Following the departure of his close friend Joe Root, Ben Stokes was named England’s Test captain last week. The talismanic all-rounder will be on a quest to resurrect his country in the longest format of the game, where they have struggled in recent years under Root.
Ben Stokes isn’t simply an English cricketing unicorn. He has the ability to smash the ball all over the ground, chip in with a few overs to provide important breakthroughs, and can be a lethal fielder. Overall, Stokes is a comprehensive bundle. However, the world of cricket is about to see the emergence of a new Stokes, something they have never seen at the greatest level. Rob Key, the ECB’s new managing director for men’s cricket, believes the Englishman will be their future Test captain. After Stokes’ appointment, Key said of him, “He is the ideal guy for the position.”
Key’s comment was correct, but not in a good manner. In the present ICC World Test Championship, England is winless in red-ball cricket, having only won one of its 12 matches. As a result, they have 18 points at 12.50 PCT, putting them at the bottom of the points table (percentage of points). Stokes’ appointment is exciting, but it also comes with a lot of pressure. In the past, England has had two dynamic all-rounders as captains – Ian Botham and Andrew Flintoff – but neither has had much success. Stokes is now the captain of a ship that has been sinking for quite some time.
England’s two best wicket-takers in Test cricket, James Anderson and Stuart Broad were dropped from the Caribbean trip in March by Joe Root, who was previously in charge. The strategy failed, and England suffered a humiliating 1-0 defeat at home. It prompted the ECB to make the obvious adjustment, which they could and should have made sooner. Broad, 35, and Anderson, 39, are expected to return in England’s next Test match, according to Key. For long-term replacements, Stokes must locate people who can improvise and use their innate abilities. They already have one in Ollie Robinson, but at least two more are required to complete the depth chart.
Since 2017, England has lost 17 Tests away from home, tying Bangladesh for the poorest record in this time span. Given that Bangladesh has yet to play in the longest format on a regular basis, this is hardly a disaster. They are not, however, the same big boys as England. Stokes is well aware that his task would not be simple.

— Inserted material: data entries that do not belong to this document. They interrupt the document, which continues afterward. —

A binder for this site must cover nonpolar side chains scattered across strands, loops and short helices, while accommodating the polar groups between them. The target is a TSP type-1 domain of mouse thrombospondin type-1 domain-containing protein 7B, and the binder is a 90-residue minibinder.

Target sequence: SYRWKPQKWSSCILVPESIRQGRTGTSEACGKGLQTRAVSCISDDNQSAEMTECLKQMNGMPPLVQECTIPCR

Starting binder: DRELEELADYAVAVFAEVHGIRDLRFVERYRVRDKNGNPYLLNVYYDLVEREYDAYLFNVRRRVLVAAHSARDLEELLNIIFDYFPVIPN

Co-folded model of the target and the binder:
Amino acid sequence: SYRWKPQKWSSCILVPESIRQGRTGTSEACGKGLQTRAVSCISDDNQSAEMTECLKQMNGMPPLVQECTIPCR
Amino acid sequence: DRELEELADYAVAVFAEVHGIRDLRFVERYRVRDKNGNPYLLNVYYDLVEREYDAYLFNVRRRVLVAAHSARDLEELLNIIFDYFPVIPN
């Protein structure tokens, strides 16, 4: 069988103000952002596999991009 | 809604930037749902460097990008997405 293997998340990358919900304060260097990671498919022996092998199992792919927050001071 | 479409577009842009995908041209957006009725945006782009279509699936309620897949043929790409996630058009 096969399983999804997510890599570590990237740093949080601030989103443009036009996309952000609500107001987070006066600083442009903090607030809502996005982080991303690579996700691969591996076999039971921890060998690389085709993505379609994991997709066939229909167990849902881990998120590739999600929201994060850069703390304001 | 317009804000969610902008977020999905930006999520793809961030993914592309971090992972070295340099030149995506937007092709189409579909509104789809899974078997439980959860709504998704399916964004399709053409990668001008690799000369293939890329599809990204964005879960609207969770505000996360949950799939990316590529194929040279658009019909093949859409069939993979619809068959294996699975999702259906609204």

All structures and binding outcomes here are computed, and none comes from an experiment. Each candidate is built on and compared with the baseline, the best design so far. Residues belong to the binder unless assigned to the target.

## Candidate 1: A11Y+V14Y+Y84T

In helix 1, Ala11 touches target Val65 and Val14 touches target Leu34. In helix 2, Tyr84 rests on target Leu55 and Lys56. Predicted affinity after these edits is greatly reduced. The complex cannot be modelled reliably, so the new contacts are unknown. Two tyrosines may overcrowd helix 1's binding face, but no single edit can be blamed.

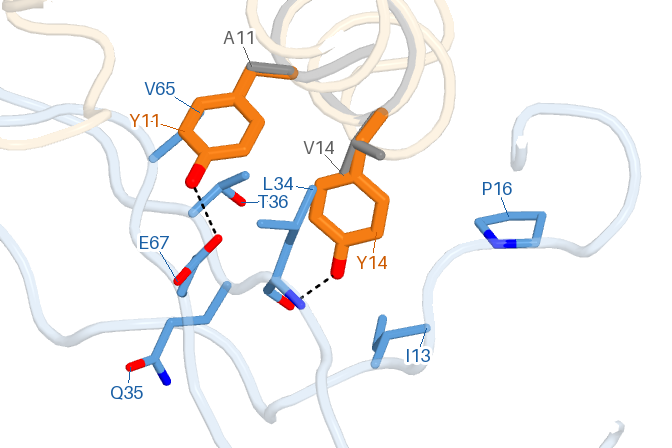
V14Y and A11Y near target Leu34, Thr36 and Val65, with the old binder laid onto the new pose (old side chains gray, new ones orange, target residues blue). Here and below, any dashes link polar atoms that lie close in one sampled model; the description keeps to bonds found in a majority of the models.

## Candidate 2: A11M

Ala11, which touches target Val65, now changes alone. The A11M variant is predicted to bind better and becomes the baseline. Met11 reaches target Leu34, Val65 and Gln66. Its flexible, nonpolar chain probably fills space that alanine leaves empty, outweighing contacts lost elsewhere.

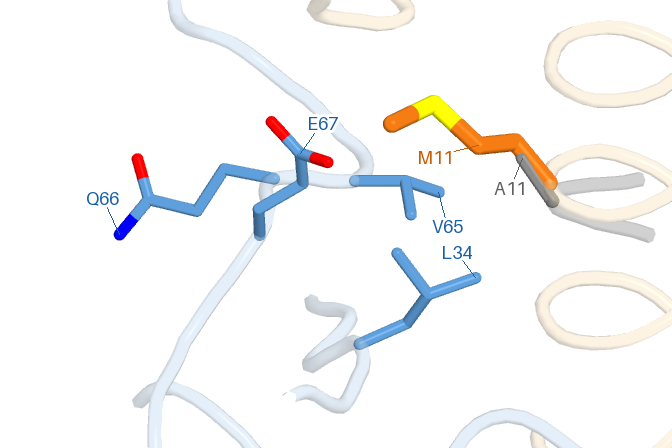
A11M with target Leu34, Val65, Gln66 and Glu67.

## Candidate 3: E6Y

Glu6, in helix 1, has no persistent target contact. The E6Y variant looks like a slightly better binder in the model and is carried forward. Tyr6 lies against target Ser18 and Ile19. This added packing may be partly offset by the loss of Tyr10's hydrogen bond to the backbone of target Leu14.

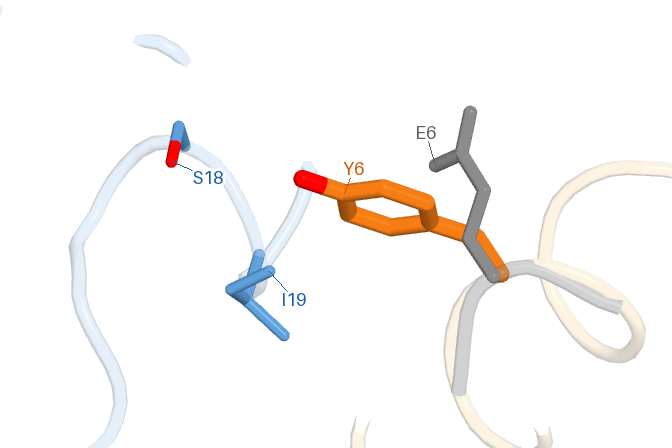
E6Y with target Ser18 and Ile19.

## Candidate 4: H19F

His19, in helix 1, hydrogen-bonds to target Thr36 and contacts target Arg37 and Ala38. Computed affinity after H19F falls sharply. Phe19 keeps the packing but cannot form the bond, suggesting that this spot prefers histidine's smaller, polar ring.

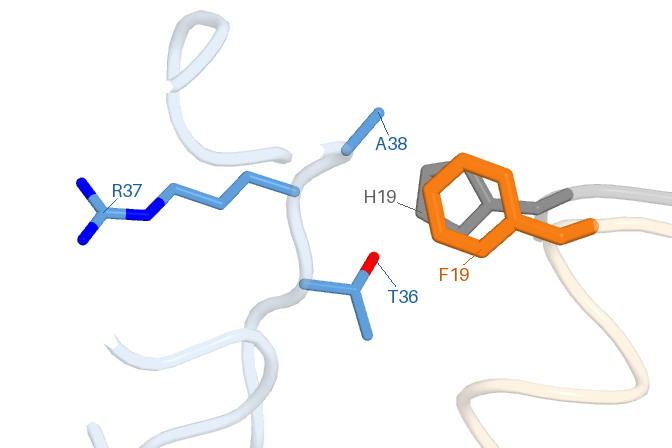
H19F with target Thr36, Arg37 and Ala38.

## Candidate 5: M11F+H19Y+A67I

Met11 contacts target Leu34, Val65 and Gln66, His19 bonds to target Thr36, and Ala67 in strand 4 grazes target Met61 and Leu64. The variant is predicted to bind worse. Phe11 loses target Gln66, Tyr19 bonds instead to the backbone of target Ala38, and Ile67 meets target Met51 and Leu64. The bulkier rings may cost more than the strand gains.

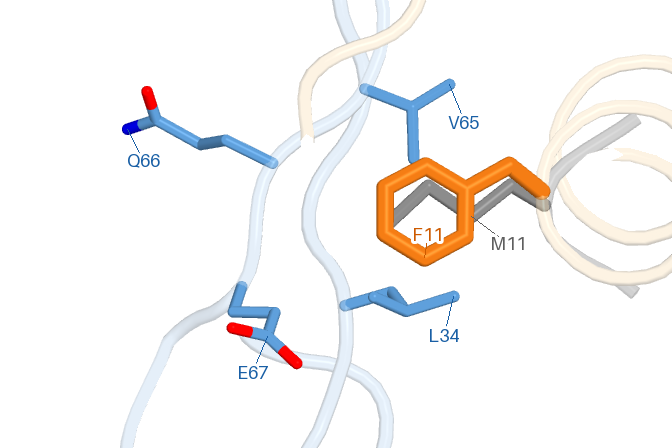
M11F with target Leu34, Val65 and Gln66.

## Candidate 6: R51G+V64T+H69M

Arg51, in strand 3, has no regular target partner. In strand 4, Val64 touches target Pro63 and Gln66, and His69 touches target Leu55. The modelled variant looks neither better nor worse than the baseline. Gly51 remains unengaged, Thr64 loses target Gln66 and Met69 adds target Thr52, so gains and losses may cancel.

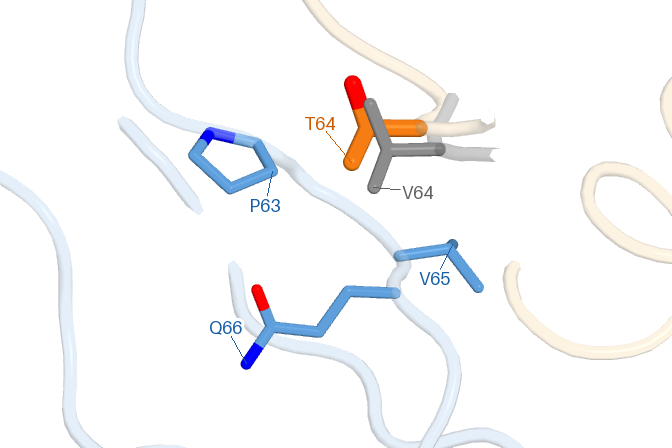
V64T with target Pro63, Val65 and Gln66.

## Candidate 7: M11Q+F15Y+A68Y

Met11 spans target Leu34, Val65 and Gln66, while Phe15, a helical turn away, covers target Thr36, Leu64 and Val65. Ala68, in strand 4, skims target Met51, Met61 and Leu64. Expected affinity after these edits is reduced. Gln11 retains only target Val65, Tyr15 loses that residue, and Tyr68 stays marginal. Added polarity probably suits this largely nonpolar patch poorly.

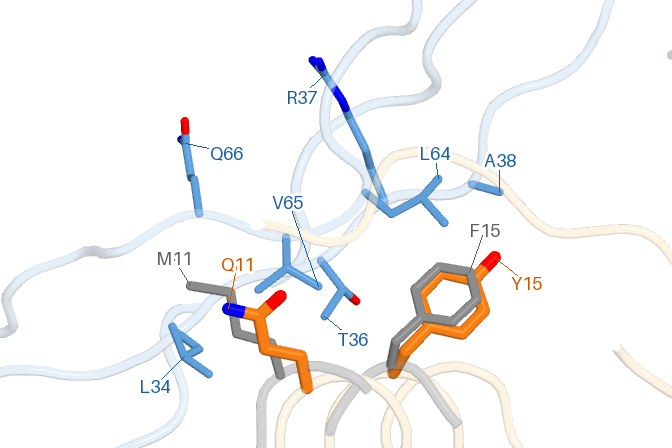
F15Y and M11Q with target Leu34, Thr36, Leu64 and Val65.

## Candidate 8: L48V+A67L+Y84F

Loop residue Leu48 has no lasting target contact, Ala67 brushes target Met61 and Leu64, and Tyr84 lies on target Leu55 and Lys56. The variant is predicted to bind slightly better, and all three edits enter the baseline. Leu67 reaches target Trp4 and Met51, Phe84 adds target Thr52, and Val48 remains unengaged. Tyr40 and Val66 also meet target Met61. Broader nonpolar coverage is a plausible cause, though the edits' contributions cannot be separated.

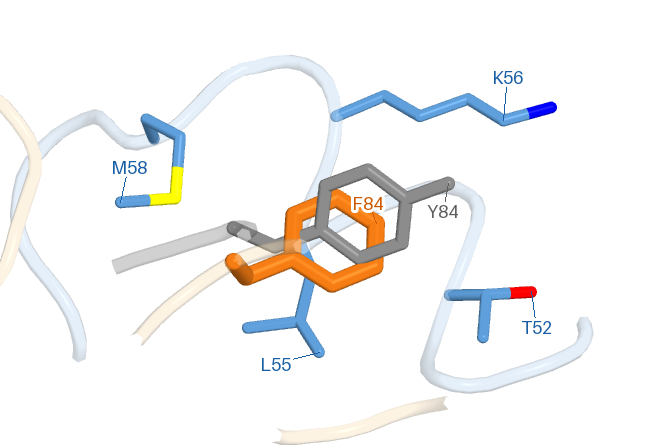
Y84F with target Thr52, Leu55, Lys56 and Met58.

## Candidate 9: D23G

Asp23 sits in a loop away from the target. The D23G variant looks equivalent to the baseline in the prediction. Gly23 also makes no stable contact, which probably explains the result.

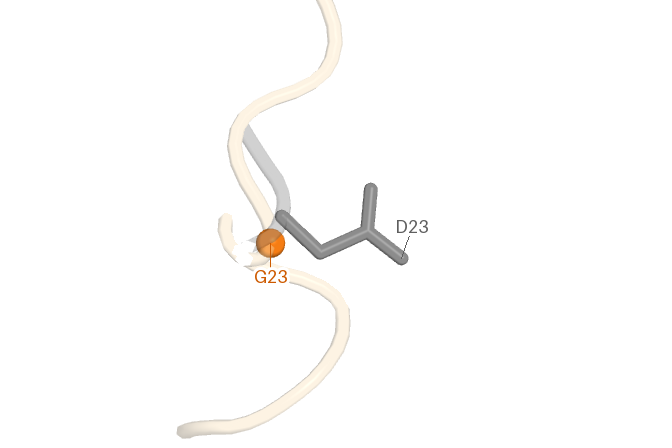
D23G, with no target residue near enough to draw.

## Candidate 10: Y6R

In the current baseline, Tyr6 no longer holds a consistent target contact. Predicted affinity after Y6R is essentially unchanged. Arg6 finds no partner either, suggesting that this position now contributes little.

But, for the time being, he is fully aware of his destination. “Since I was 18, I’ve had to live with the nicknames Andrew Flintoff and Sir Ian Botham, but I’ve never attempted to be Andrew Flintoff or Sir Ian Botham.” On May 3, I’m Ben Stokes,” Stokes told Sky Sports News.
“I’ll be throwing all I’ve got into it because I know I’ve got a big part to play in getting this Test squad back on track.”